What you have to do = From the entries that follow, copy every line with the word "meet".
[Start of Attachment]
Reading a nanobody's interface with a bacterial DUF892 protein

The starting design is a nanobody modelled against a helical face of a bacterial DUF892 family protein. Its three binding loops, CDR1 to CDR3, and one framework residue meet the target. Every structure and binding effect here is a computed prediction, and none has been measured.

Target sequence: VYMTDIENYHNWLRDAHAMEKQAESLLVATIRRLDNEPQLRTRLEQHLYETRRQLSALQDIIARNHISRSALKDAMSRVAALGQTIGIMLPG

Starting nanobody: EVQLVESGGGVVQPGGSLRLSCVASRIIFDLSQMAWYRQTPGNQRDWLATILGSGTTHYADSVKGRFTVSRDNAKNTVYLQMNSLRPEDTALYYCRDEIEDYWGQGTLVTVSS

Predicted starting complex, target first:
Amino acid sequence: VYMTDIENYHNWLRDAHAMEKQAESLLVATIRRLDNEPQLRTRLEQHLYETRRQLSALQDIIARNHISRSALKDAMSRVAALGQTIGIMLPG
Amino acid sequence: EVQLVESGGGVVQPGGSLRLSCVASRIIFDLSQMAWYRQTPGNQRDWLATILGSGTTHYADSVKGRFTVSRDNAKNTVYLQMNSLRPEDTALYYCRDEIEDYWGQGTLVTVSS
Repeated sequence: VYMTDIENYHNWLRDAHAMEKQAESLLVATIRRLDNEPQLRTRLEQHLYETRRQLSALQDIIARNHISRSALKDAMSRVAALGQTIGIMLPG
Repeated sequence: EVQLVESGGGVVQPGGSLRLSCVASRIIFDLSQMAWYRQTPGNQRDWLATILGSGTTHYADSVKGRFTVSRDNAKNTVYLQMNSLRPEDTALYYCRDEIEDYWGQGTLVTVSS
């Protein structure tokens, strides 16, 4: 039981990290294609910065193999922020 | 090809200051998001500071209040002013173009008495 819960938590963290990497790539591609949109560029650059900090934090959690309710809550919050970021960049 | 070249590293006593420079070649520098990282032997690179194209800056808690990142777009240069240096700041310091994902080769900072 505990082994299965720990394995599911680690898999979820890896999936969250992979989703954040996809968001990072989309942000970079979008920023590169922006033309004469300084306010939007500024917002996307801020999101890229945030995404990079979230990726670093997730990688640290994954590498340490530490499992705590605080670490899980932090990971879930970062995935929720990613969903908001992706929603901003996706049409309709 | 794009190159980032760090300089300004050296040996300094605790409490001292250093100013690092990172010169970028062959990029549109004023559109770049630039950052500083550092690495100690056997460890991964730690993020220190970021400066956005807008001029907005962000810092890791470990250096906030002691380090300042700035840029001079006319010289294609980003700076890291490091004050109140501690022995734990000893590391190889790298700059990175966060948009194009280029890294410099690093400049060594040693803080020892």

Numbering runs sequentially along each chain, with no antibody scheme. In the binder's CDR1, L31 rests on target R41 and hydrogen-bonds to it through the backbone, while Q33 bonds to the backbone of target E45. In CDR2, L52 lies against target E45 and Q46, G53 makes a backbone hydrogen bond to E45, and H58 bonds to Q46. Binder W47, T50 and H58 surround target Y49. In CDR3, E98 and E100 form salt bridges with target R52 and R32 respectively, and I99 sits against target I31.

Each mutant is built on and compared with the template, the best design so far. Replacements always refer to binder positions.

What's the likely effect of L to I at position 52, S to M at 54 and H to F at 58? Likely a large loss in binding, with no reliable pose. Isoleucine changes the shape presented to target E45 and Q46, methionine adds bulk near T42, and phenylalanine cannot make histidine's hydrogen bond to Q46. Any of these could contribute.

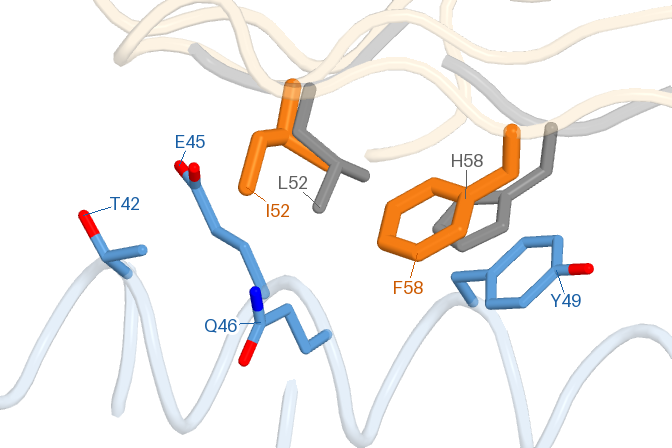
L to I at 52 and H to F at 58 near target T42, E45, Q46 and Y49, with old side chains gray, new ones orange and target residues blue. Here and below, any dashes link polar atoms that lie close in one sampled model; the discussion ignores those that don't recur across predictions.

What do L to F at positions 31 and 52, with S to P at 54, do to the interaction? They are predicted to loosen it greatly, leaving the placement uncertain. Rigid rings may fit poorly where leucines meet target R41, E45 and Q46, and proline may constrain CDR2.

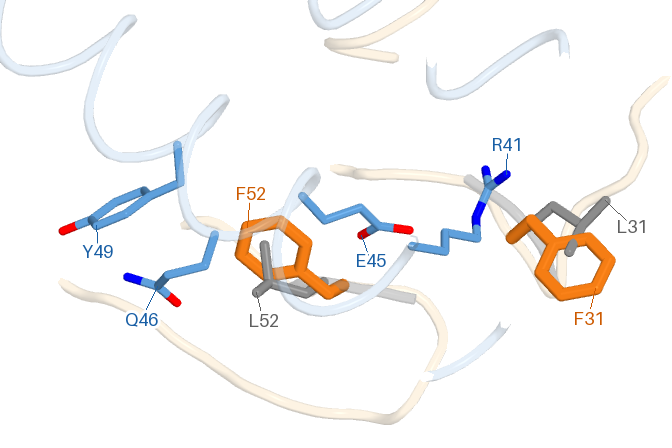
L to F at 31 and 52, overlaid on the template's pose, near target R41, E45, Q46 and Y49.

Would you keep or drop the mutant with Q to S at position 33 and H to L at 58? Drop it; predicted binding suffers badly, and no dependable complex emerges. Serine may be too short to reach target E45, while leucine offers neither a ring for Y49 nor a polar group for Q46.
[End of Attachment]
The completed task =
The starting design is a nanobody modelled against a helical face of a bacterial DUF892 family protein. Its three binding loops, CDR1 to CDR3, and one framework residue meet the target. Every structure and binding effect here is a computed prediction, and none has been measured.
What do L to F at positions 31 and 52, with S to P at 54, do to the interaction? They are predicted to loosen it greatly, leaving the placement uncertain. Rigid rings may fit poorly where leucines meet target R41, E45 and Q46, and proline may constrain CDR2.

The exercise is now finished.